Find the line with "Designer: Expect a" in the entries below. Repeat it, every following line, and the line with "# Mutations in", exactly and with nothing added.

===============

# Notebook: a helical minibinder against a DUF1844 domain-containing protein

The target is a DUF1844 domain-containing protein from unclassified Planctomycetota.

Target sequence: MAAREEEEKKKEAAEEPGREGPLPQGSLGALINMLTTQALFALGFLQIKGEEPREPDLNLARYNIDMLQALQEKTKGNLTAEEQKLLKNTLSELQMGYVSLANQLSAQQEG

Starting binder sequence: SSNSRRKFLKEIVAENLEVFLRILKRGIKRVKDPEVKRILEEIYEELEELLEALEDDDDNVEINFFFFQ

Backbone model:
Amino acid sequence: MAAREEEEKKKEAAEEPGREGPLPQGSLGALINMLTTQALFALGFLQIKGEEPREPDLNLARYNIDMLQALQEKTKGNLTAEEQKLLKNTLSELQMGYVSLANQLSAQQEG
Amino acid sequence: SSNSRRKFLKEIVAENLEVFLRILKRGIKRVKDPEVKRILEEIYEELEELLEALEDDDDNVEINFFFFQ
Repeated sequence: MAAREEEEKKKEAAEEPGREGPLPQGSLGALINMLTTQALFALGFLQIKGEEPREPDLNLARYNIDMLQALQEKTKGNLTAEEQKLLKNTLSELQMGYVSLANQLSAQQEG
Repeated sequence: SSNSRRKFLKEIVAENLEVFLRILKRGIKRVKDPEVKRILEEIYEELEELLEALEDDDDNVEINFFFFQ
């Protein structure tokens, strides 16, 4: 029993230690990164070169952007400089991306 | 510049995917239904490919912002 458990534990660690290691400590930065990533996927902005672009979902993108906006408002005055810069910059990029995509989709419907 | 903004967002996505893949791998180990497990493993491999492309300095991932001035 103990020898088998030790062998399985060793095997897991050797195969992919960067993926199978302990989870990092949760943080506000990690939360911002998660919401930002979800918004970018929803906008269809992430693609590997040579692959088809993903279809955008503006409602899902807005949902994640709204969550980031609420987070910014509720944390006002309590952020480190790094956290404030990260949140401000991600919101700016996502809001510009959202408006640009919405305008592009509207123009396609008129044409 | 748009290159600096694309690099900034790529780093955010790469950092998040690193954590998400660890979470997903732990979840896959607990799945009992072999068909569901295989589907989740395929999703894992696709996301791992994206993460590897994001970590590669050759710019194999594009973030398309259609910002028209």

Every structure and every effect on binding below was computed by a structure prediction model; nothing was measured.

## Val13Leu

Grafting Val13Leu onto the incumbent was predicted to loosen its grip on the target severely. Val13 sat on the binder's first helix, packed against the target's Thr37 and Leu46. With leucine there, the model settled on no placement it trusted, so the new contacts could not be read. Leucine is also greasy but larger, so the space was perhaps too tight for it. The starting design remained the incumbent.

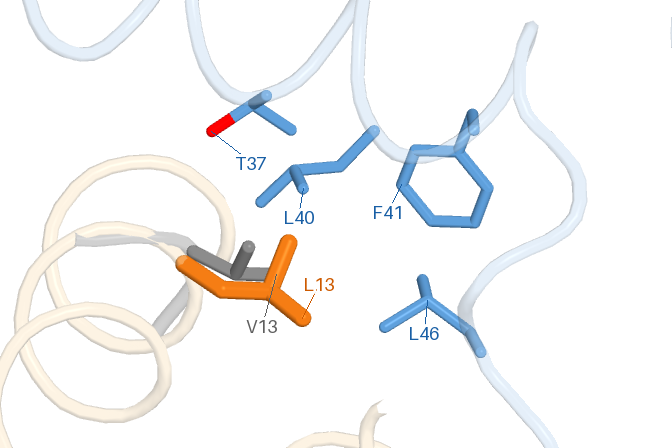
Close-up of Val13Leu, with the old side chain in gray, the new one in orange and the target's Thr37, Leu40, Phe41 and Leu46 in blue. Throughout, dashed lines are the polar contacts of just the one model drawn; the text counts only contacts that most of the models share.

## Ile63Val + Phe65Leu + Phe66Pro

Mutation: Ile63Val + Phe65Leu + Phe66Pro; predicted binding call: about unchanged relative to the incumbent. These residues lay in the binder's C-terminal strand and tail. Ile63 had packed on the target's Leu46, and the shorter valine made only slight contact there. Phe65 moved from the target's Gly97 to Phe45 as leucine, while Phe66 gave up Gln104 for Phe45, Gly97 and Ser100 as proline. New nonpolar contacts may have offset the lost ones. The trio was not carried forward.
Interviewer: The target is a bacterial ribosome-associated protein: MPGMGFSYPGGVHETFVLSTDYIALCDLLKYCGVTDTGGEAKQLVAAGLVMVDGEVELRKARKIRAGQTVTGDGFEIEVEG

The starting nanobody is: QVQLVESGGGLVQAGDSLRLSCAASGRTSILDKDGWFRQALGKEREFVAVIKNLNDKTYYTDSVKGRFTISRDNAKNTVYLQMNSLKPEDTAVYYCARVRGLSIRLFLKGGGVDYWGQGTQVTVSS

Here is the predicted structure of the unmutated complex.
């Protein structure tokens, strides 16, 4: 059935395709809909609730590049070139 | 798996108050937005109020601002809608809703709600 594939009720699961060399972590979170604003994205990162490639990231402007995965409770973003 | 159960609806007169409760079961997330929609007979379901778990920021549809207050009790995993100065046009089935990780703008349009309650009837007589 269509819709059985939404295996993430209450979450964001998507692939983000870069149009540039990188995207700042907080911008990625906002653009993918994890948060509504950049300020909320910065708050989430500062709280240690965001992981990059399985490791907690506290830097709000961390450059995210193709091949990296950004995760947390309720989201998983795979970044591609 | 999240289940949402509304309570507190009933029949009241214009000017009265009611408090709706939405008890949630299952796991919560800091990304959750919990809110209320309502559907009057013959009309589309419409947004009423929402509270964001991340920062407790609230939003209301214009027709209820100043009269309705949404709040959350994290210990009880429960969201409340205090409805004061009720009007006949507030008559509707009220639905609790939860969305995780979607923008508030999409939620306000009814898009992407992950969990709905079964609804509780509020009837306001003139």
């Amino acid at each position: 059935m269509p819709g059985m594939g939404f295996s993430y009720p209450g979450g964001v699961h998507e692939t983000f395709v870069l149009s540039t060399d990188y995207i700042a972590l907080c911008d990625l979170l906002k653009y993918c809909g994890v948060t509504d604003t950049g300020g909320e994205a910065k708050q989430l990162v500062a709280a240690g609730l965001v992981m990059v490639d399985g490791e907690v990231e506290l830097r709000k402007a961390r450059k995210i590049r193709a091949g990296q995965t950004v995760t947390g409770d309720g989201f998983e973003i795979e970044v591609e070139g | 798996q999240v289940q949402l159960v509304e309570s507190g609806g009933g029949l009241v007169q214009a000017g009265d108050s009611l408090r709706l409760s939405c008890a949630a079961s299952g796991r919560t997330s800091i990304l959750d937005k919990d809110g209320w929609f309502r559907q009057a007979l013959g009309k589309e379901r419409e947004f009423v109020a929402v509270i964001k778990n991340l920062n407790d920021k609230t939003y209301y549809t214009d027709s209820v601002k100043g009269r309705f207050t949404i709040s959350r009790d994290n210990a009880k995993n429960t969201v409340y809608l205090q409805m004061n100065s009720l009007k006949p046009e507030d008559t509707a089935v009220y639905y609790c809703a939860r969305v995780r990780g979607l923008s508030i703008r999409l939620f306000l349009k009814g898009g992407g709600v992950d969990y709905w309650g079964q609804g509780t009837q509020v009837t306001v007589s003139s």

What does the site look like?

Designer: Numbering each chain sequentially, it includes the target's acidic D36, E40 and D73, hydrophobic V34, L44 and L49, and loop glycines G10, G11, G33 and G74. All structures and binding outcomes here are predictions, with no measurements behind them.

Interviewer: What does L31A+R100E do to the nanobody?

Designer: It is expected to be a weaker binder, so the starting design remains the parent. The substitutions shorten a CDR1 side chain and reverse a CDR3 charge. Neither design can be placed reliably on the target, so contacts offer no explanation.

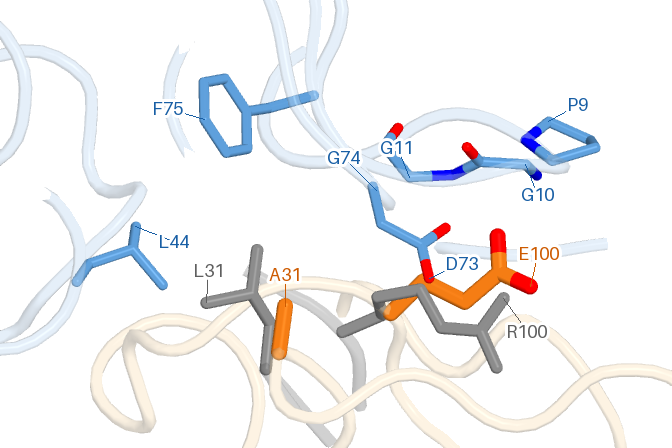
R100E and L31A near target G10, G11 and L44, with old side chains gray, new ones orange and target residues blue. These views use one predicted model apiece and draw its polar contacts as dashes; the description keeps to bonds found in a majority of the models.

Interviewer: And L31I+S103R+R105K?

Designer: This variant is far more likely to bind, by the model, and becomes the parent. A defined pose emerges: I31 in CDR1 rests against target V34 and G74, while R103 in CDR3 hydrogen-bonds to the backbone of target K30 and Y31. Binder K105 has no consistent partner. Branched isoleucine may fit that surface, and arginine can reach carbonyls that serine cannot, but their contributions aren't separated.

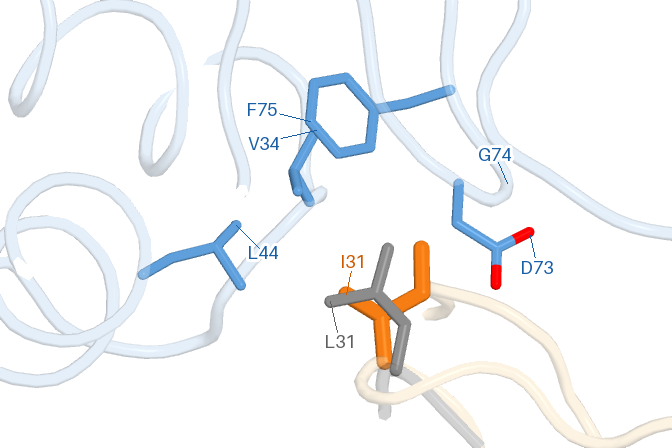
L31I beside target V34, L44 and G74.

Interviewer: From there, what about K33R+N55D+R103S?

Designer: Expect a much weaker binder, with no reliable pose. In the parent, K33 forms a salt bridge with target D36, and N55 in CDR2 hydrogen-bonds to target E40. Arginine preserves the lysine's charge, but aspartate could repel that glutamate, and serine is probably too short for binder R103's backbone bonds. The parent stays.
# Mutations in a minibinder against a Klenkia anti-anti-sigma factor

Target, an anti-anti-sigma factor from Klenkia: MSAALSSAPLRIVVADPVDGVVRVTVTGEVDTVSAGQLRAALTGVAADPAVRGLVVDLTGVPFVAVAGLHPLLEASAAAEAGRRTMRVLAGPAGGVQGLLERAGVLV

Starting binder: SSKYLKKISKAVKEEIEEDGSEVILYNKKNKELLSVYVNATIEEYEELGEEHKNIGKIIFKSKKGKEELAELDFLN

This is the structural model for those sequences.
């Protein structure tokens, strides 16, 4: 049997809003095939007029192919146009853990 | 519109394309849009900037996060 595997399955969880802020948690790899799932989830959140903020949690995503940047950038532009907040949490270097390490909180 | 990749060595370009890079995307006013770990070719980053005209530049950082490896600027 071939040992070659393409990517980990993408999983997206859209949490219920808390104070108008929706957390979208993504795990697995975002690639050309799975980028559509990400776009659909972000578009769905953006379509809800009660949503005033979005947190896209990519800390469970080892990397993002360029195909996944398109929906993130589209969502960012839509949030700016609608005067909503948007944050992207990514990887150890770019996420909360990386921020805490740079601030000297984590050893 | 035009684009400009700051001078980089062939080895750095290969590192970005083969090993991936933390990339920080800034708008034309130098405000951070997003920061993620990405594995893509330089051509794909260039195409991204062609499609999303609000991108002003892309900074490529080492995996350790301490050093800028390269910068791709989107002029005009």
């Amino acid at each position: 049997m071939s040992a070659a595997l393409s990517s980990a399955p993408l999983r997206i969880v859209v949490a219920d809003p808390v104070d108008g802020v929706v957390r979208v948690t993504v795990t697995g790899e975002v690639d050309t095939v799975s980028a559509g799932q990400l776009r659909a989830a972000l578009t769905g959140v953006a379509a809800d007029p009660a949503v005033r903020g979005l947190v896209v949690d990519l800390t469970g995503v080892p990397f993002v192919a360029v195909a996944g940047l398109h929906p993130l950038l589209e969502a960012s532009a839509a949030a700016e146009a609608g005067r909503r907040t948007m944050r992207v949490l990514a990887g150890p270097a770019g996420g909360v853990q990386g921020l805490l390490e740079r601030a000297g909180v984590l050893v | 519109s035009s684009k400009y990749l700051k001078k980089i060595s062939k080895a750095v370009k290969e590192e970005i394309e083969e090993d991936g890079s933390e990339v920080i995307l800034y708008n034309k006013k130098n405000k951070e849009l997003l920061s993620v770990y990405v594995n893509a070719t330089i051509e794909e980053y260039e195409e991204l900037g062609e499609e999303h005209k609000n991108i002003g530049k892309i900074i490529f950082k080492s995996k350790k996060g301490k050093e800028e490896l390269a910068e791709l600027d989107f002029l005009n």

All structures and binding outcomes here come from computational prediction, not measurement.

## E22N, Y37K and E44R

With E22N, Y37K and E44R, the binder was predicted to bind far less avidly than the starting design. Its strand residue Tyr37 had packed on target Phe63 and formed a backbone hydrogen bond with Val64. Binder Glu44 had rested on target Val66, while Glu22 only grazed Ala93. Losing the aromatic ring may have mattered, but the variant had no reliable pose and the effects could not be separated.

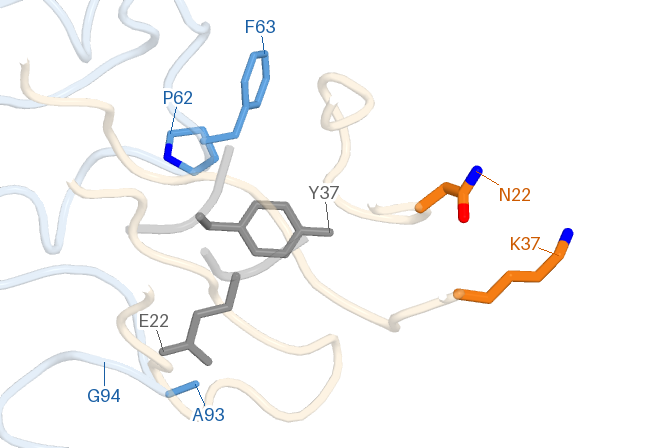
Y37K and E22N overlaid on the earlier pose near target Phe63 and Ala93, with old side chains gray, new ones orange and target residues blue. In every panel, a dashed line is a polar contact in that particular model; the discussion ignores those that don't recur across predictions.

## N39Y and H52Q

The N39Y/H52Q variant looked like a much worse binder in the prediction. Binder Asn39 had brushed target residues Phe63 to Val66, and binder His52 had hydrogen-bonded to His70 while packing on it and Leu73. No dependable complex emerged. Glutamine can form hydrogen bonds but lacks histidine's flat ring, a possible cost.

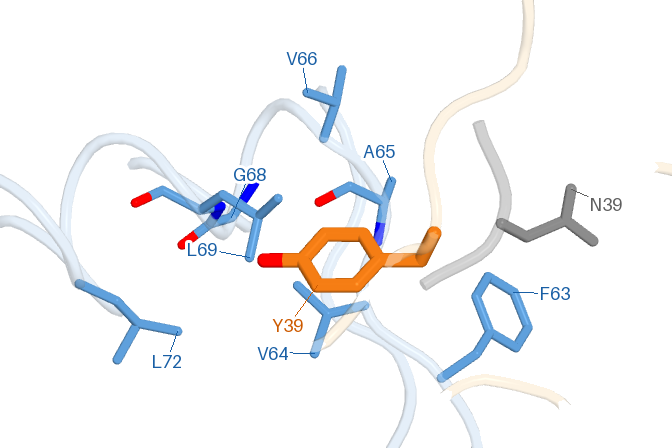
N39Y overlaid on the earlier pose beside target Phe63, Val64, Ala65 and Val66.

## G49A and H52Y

===============

_Final answer_
Designer: Expect a much weaker binder, with no reliable pose. In the parent, K33 forms a salt bridge with target D36, and N55 in CDR2 hydrogen-bonds to target E40. Arginine preserves the lysine's charge, but aspartate could repel that glutamate, and serine is probably too short for binder R103's backbone bonds. The parent stays.
# Mutations in a minibinder against a Klenkia anti-anti-sigma factor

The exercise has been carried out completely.